Crossing this line is worse than uncivil, and is no joke

In the face of more and more ominous signs that the President of the United States is inciting violence against journalists, what voice among Republicans has been lifted against him?  In any substantive way: none.

Now that Donald Trump has crossed a line by tweeting a cartoon of himself physically bashing a CNN journalist, it is time for some high-ranking Republican to denounce this behavior as WRONG—not merely inappropriate or tasteless or even “loathsome,” as they are euphemistically calling it, but flat-out wrong, and not just morally but in the sense of a threat to the free press and therefore Western democracy (such as it is).

Administration spokespersons are asking why Trump detractors “can’t take a joke.”  Well, it was a joke when posted on Reddit—probably as satire—but not a joke when appropriated by the President himself. Anyone who minimizes it has put himself or herself on the wrong side of an increasingly dangerous line.

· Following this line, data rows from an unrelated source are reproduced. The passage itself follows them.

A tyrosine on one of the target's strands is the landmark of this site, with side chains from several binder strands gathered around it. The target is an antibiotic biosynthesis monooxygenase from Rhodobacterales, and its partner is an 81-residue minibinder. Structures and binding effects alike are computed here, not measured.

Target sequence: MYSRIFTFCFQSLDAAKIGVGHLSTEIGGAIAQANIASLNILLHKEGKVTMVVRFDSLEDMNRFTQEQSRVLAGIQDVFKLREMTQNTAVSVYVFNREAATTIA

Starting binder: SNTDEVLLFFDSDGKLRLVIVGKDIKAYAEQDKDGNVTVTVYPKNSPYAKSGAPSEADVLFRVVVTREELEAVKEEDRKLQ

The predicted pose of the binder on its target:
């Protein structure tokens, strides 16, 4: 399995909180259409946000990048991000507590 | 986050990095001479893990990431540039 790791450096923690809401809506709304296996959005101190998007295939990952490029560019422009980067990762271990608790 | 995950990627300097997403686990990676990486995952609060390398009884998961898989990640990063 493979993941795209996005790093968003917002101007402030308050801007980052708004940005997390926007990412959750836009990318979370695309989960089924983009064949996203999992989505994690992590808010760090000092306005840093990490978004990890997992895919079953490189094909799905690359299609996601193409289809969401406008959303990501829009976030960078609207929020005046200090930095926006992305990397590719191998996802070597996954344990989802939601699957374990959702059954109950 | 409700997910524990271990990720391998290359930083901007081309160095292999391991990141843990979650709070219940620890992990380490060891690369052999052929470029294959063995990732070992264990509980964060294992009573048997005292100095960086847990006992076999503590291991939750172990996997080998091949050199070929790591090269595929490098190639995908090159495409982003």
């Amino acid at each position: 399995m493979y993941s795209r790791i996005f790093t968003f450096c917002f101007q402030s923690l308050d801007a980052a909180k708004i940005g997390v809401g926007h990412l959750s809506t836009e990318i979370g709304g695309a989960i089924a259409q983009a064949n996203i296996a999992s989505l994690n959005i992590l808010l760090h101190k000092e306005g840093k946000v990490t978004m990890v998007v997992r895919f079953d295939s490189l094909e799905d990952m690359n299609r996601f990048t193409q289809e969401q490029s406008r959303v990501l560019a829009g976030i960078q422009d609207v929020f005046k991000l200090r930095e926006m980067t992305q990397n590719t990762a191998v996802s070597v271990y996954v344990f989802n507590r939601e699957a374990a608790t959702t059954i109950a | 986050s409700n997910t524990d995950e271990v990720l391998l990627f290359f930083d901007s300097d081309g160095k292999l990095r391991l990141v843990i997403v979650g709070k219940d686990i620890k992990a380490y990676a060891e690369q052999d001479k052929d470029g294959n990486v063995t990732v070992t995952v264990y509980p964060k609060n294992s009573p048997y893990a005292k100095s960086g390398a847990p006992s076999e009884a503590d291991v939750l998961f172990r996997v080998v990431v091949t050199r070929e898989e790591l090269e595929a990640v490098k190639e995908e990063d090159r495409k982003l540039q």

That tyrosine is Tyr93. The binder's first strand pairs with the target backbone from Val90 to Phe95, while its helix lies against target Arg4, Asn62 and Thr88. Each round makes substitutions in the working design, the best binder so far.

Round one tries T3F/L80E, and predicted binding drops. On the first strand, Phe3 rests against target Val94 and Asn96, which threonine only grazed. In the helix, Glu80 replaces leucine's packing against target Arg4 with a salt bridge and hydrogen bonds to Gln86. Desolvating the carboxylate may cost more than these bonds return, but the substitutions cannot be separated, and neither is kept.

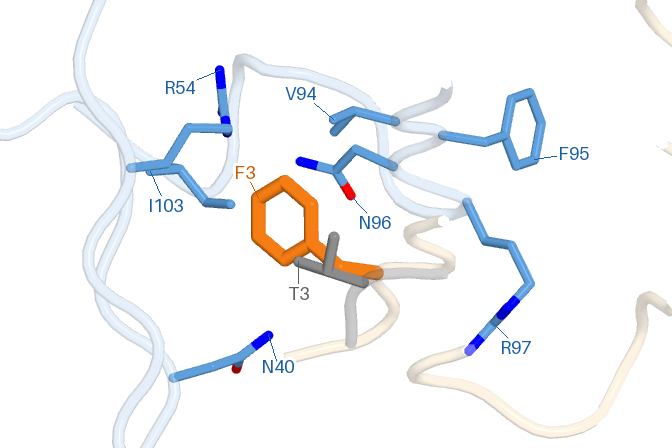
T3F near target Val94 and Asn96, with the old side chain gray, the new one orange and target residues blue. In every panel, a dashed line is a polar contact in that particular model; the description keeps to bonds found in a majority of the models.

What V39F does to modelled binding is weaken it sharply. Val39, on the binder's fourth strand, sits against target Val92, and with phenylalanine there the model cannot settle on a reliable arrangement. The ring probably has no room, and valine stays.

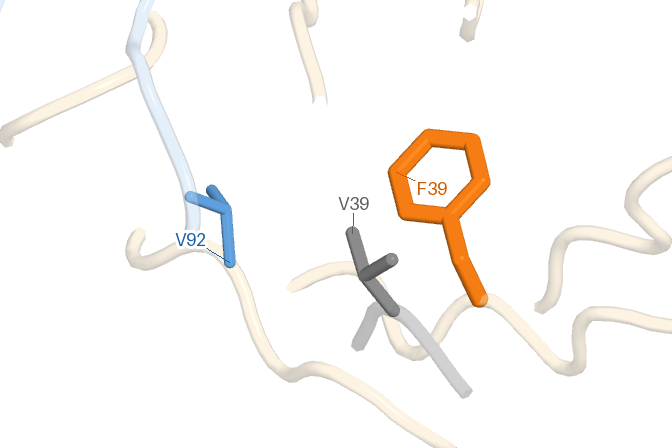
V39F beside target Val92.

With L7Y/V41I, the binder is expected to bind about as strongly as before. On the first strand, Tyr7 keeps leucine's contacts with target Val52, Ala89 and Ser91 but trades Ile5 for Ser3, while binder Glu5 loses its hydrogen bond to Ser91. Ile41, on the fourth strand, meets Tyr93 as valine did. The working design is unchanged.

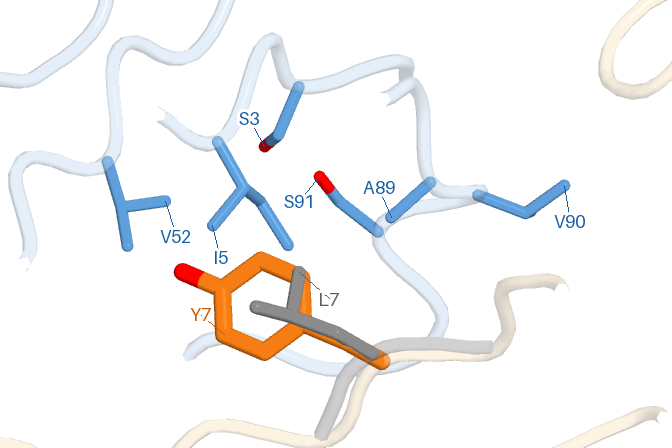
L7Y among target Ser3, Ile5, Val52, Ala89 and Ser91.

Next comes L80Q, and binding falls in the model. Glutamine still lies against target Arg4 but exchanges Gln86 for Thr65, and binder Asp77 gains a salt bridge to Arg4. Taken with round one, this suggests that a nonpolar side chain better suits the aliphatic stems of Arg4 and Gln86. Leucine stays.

Few readers of this blog would disagree with my point of view, but few readers of this blog would not be identified as a biased liberal.  I am guilty as charged, since everything I read or hear about Trump is colored by my preconception of him as a callous and reckless bully. At times I may be “unfair,” but my unfairness pales beside the vicious partisanship engaged in by conservatives without compunction,

But liberal or conservative bias is no longer the point. The point is, to what extent violence or the threat of violence against journalism is being normalized. The dividing line between civility and barbarism is being steadily pushed in the direction of barbarism with barely a peep from Republican lawmakers, not because they fail to see it, but because they are quietly willing to accept it for fear of voter backlash from the easily riled Trump base.

Focus on Trump’s personality is mistaken: normalization of violent hostility is the issue

Conservatives scoff at the idea that Trump’s antics represent a direct threat to our institutions by Trump himself. And they’re right. They know that Trump does not understand how to use the levers of power enough to rise to the level of dictatorship imposed by such thugs as Vladimir Putin. They count on the fact that James Mattis or H R McMaster will rein in the President if he goes totally, violently manic. They are correct on the first count, and, sane people will hope, on the second.  They are correct in that, for the present, checks and balances will insure Donald Trump and his cabal in the White House cannot trample on the Constitution. But their political timidity allows the creep toward despotism to continue yard by inexorable yard.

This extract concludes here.